Start of Extracted information

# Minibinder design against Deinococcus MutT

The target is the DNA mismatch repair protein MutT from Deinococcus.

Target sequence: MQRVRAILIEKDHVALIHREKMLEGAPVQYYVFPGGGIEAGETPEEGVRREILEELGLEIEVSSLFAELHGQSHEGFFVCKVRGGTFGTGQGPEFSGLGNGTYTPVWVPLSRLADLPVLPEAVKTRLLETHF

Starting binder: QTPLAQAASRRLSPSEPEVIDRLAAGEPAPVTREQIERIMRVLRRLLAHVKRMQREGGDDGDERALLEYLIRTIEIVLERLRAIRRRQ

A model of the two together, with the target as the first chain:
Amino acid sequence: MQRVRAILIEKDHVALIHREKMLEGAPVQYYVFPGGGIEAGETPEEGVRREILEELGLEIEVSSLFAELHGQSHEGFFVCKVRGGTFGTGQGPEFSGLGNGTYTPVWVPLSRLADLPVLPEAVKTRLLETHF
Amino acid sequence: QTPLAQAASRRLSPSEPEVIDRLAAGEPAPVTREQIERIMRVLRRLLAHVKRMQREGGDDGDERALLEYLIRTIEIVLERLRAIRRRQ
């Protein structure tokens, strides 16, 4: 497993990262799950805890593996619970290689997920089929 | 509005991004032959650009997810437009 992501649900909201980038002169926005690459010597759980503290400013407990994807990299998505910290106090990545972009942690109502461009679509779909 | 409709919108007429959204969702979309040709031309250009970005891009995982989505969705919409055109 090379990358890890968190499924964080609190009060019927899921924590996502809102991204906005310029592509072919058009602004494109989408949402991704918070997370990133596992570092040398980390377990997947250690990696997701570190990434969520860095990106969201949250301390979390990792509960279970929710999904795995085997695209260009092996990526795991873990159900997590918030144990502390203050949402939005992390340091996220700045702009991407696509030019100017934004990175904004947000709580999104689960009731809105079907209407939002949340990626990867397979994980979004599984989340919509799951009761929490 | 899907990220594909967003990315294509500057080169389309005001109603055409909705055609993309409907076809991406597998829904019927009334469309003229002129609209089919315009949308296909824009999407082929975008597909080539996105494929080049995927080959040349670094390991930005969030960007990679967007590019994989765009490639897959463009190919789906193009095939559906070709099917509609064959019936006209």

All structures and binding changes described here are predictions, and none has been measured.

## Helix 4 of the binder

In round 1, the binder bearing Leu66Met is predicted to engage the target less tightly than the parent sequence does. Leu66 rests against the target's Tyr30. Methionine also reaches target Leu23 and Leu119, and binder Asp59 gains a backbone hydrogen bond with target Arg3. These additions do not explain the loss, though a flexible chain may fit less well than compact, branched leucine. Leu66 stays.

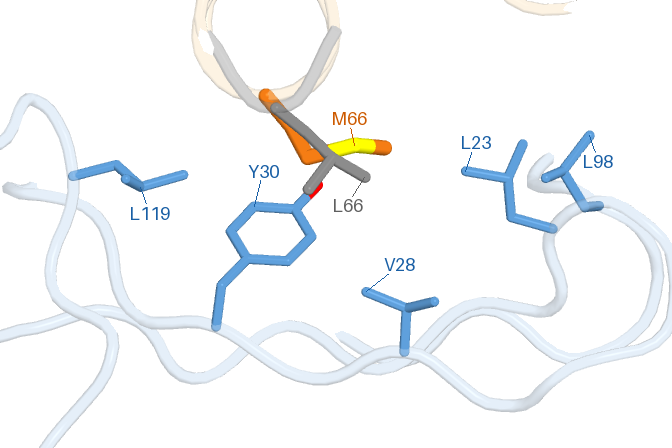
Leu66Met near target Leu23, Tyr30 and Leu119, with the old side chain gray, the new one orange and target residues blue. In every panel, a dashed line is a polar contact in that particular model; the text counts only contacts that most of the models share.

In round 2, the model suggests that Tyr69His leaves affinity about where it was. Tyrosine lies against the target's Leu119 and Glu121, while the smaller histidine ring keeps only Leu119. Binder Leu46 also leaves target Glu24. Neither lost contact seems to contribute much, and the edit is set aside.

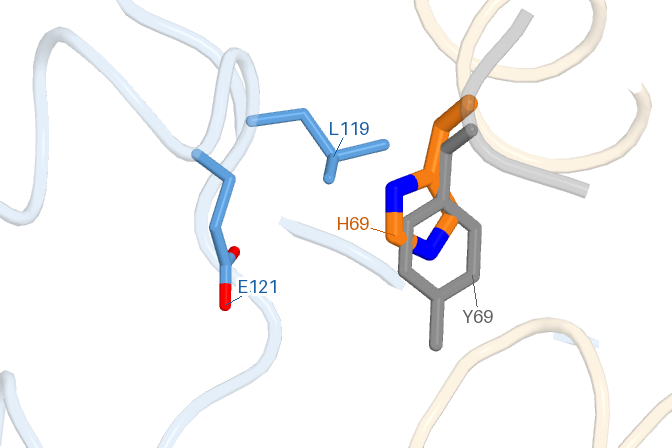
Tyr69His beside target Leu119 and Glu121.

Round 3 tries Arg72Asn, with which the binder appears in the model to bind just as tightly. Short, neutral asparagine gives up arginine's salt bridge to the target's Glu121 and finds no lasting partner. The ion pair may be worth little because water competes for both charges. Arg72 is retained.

End of Extracted information
Start of Extracted information

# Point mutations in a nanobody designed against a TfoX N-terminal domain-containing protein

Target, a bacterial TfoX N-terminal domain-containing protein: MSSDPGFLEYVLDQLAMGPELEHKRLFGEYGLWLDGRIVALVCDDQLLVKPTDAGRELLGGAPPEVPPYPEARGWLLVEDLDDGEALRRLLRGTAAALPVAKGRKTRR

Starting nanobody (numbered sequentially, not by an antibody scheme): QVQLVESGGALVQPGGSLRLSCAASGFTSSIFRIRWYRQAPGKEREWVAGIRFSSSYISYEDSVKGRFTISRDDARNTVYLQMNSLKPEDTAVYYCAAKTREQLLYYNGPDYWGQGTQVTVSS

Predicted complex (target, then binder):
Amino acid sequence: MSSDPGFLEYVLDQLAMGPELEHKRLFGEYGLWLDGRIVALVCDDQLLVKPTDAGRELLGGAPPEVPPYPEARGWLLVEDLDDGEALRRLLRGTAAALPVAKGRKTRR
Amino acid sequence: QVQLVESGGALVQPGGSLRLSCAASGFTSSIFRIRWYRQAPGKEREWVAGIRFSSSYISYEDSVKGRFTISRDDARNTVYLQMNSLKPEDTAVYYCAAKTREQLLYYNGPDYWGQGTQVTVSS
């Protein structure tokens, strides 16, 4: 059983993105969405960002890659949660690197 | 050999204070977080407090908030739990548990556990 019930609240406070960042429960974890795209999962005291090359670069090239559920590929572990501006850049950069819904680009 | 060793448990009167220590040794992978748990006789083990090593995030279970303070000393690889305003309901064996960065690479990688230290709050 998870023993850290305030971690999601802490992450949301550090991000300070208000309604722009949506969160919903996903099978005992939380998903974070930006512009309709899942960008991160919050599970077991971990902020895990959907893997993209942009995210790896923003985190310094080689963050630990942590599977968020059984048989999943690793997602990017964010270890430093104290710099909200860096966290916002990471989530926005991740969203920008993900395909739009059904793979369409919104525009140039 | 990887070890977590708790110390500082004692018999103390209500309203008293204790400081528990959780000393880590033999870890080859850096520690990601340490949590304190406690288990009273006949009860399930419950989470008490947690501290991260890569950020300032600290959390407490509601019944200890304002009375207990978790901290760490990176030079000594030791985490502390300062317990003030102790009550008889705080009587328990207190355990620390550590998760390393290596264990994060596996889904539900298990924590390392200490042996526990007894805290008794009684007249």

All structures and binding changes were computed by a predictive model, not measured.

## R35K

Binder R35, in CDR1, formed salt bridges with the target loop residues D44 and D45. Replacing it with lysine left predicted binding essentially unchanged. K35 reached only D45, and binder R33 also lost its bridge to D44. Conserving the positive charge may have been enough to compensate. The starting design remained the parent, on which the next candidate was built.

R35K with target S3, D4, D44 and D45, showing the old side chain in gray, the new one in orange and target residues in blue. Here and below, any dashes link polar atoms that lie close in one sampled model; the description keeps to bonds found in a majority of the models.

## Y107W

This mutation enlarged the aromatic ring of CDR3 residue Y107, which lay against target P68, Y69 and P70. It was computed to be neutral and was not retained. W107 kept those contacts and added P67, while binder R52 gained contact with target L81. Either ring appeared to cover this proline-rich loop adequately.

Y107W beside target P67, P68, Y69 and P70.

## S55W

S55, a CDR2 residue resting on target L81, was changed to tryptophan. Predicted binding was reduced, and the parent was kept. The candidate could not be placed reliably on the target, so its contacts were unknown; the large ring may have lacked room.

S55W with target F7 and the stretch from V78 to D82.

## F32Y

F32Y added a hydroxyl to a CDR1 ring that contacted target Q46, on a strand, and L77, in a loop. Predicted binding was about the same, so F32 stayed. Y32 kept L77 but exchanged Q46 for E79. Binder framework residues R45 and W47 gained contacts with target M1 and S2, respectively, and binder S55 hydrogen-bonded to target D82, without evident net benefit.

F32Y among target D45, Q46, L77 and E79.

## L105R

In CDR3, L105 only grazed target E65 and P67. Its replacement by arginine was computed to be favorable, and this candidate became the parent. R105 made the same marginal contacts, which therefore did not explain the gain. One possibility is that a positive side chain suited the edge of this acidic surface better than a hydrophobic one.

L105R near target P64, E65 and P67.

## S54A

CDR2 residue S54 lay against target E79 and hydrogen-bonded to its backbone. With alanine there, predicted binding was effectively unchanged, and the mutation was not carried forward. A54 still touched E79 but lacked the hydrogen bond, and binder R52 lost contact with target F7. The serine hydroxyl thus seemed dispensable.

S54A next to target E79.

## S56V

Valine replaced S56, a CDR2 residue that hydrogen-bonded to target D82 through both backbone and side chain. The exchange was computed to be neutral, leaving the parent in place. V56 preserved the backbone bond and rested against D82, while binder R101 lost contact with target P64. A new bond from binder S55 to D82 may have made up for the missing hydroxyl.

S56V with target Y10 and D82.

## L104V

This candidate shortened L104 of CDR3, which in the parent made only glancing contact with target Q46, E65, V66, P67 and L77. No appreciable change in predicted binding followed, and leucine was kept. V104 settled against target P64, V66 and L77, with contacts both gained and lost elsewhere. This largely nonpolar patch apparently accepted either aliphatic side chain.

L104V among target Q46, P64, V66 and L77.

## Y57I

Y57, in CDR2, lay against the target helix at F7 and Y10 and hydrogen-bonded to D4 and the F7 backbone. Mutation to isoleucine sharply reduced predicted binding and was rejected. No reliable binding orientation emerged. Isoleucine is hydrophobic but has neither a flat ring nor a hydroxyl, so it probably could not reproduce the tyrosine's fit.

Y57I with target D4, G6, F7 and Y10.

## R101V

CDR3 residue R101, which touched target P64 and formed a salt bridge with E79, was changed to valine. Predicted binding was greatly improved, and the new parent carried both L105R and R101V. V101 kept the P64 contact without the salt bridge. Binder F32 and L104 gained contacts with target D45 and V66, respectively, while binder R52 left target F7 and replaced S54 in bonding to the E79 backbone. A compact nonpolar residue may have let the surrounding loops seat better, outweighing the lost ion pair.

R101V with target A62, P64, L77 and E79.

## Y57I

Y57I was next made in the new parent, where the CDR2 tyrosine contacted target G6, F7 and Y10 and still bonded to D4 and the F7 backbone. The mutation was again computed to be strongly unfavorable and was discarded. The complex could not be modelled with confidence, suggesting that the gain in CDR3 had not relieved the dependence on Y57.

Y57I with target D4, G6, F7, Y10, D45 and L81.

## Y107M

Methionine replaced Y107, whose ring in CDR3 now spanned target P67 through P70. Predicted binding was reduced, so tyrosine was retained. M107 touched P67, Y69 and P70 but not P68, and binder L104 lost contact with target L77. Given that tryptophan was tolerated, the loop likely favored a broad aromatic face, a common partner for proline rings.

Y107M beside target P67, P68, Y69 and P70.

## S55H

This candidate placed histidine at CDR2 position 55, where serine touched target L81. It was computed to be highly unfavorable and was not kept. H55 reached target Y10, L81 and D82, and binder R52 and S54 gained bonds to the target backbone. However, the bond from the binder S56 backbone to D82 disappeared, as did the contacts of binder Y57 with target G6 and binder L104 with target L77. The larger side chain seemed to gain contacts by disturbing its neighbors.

End of Extracted information
Start of Extracted information

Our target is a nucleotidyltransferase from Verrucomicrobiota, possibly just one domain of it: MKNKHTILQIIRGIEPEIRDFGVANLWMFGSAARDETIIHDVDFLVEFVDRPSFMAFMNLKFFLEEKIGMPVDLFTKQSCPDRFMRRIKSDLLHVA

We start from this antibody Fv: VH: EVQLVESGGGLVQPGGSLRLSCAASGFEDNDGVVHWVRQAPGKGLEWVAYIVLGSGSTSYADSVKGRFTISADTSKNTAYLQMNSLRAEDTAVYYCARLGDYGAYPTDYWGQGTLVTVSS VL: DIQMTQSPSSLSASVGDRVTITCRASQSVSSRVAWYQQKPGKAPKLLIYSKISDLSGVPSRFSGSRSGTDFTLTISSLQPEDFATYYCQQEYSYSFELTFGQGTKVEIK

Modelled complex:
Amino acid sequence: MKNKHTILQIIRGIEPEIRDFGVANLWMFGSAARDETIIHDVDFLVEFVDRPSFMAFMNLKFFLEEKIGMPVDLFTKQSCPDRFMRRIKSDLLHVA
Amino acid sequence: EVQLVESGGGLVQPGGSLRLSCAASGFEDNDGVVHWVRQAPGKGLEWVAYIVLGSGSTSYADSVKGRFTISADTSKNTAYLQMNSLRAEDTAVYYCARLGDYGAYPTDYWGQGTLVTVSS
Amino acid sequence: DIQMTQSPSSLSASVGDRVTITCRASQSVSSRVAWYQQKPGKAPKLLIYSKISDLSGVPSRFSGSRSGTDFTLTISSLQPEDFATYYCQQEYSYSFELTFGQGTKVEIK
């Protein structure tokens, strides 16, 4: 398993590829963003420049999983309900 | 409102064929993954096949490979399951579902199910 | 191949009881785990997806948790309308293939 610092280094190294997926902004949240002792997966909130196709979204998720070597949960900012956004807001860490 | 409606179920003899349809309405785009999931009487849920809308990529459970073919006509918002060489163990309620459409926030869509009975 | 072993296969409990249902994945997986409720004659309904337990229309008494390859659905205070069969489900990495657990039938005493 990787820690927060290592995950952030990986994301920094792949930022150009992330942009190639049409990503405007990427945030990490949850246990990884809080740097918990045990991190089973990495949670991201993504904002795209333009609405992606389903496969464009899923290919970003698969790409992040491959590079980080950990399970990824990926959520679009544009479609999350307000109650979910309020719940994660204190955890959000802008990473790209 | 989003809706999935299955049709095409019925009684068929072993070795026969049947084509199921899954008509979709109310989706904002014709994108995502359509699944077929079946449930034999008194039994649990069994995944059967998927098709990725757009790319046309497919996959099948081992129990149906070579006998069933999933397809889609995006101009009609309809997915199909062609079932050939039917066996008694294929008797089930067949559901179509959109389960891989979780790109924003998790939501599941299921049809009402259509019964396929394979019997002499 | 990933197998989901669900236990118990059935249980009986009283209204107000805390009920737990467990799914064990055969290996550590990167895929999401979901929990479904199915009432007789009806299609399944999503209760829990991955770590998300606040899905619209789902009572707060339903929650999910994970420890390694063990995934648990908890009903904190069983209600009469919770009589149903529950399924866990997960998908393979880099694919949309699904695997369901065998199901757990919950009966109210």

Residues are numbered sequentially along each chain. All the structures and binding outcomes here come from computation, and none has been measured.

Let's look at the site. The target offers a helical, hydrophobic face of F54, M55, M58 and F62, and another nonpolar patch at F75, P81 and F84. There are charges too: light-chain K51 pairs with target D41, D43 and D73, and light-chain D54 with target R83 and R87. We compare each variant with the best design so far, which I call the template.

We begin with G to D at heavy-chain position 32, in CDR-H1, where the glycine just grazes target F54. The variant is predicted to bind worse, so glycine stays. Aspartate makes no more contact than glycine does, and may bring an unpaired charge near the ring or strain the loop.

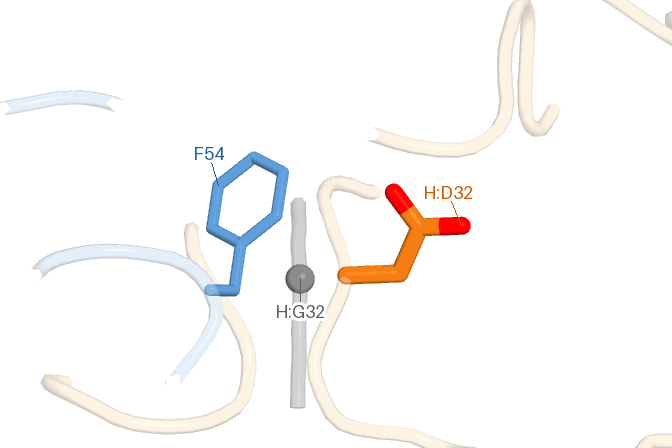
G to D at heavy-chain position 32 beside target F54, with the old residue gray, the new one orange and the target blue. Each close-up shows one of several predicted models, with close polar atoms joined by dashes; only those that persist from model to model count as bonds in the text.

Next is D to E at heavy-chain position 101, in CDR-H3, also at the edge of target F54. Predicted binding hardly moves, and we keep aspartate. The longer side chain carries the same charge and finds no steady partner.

End of Extracted information

Count how many lines of the material hold the string "beside". Give the number and nothing more.

4